I am struck by how unwilling people are to identify with feminism. The other day I posted this video to my Facebook timeline stating, “For me, 2:55 says it all. If you don’t “get” feminism, watch this, and lose your misconceptions.” I was surprised at how many of my Facebook friends said, in effect, “I don’t get it.” Some blamed the girl’s family. Others said that it’s just common sense that women can do anything men can do (I pointed out that it wasn’t common sense 100 years ago). Many were reluctant to cast blame on “the system.”

I could go on and give examples of ways the system seems obviously tilted in a male direction, but it occurs to me that, were I to do that, I would be talking more about women than letting women speak for themselves. So I simply want to ask a question of all the female readers out there. When you look at this video, can you relate?

3 thoughts on “Women, Can You Relate?”

  1. Yes, I can absolutely relate. I remember when I was a little girl and my mother would serve one steak at dinner. My dad would get half, and she'd divide the other half into three pieces for me, my brother, and her. Not that my dad asked her to do that. It was just "what women do." They sacrifice. They give up. They make themselves smaller in so many ways.

    As a woman who has spent more time being unhappy with her weight than happy with her weight, the idea of the physically shrinking woman resonates. Our culture tells us that an overweight man is always better looking than an overweight woman. It's much more acceptable to be male and overweight than to be female and overweight. Look at movie stars: far more overweight men than overweight women. Sadly, I worry that I am not proportional to my husband. Though we both have gained a little weight over the years, he still is a normal size, while I feel like I am chubby. I shouldn't worry about that. All that matters is we love each other. He loves me. I know that. But still, I worry about it.

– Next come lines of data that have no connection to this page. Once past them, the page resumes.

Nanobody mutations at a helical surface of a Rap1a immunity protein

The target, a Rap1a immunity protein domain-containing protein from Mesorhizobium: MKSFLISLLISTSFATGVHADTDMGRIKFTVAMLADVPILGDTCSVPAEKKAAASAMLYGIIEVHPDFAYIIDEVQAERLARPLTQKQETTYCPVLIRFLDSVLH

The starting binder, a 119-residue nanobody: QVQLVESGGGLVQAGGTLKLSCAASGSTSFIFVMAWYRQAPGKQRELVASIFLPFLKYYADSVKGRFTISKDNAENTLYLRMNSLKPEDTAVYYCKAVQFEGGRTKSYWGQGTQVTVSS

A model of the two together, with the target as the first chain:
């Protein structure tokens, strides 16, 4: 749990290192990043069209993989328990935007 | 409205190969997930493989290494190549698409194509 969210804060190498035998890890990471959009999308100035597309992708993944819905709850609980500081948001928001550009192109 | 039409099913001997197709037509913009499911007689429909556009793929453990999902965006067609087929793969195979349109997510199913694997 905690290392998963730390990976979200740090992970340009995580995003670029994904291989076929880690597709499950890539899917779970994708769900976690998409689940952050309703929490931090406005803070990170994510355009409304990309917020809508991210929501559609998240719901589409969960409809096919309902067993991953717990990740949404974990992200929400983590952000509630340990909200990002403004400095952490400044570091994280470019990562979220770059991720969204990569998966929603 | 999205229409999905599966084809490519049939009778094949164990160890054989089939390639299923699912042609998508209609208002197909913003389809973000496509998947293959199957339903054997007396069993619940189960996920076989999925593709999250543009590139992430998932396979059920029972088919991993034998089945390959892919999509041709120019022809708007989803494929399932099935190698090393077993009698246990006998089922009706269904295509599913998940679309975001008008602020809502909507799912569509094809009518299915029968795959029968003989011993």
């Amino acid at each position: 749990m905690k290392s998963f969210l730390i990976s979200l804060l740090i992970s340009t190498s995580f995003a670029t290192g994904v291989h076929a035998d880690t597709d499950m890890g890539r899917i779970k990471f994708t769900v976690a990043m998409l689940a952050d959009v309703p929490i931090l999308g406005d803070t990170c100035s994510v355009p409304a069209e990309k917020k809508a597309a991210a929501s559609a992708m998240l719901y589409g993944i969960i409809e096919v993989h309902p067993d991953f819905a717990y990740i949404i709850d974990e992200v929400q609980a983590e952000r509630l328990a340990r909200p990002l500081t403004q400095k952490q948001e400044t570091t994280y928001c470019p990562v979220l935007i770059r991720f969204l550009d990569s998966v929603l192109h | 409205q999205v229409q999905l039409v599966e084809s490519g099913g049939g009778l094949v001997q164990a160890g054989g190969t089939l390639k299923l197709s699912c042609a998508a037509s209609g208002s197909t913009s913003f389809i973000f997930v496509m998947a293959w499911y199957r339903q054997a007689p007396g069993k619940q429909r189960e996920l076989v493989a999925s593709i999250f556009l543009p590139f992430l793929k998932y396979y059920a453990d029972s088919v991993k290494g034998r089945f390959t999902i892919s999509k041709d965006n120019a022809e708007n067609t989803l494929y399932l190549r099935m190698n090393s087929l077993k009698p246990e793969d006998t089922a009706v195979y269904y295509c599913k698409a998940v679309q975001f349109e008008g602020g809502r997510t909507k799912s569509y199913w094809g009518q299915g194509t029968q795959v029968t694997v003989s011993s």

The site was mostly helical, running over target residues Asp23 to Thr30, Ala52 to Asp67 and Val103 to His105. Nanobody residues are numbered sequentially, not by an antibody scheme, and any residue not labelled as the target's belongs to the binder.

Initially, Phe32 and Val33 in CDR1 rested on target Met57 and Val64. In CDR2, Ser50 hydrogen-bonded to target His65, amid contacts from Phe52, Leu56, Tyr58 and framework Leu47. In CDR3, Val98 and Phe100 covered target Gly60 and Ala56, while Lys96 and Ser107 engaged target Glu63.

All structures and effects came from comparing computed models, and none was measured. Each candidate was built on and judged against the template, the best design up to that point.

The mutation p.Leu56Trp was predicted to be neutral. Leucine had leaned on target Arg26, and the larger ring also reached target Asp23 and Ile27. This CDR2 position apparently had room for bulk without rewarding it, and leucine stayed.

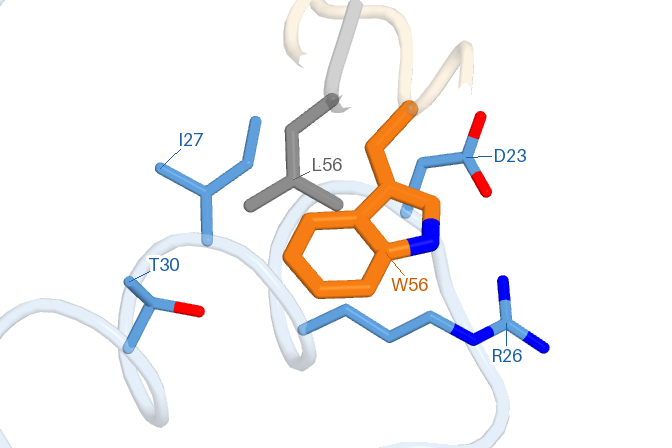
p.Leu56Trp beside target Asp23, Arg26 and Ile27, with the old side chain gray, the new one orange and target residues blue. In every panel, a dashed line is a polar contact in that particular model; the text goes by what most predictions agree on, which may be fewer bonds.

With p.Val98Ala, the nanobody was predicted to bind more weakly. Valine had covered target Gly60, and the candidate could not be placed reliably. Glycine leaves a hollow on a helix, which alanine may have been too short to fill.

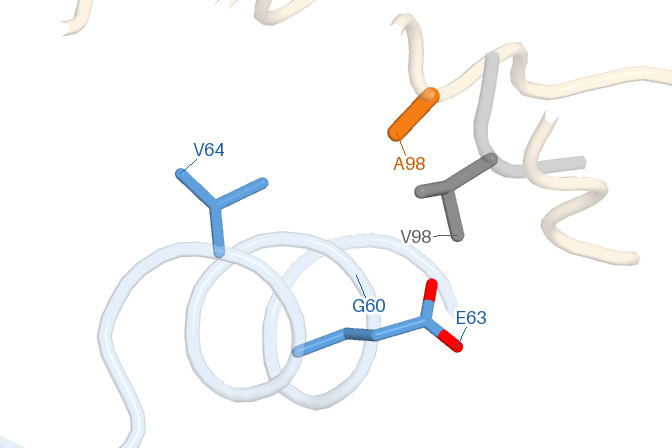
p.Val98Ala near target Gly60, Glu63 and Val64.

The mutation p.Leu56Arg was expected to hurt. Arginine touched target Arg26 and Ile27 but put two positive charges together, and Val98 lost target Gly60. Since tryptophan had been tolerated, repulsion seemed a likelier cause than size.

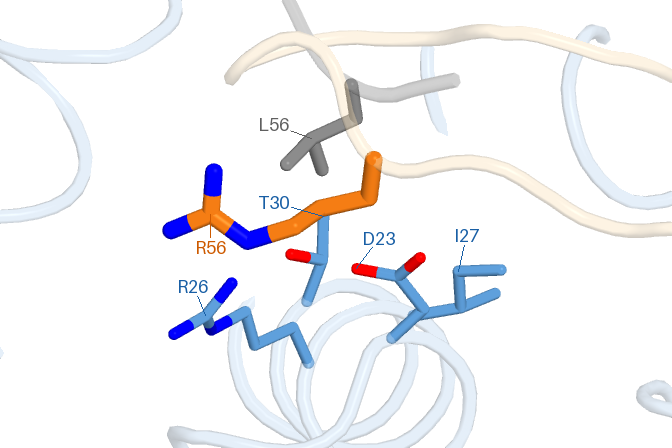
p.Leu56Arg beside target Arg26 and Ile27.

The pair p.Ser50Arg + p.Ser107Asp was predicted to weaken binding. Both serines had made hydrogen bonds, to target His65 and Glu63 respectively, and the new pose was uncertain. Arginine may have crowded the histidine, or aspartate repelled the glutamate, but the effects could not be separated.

  2. "Inheritance is accidental…" In some ways I think the society as it is, that patriarchal mindset, counts on this being true. I think that when we do start to fill the space around us we get labeled still, "pushy" "man like" "ball buster" "dike." To be anything other than shrinking means that we have become less like feminine. Maybe that is why so many of us find it hard to embrace the term "feminist." It seems to push against the notions of what it means to be a woman.

    I contend that my generation of women struggle with identity more than perhaps my mother's generation and hopefully more than that of my daughter. I'm grateful to know that this young poet has a bead on this! Gives me a great deal of hope for future generations of women.

  3. I can definitely relate. And I'm sure thousands of other women can, too. We either do as this young woman so beautifully writes, we make ourselves small, or, in my case, we fail trying to do that and we end up being "too loud" or "too large" … metaphorically and physically.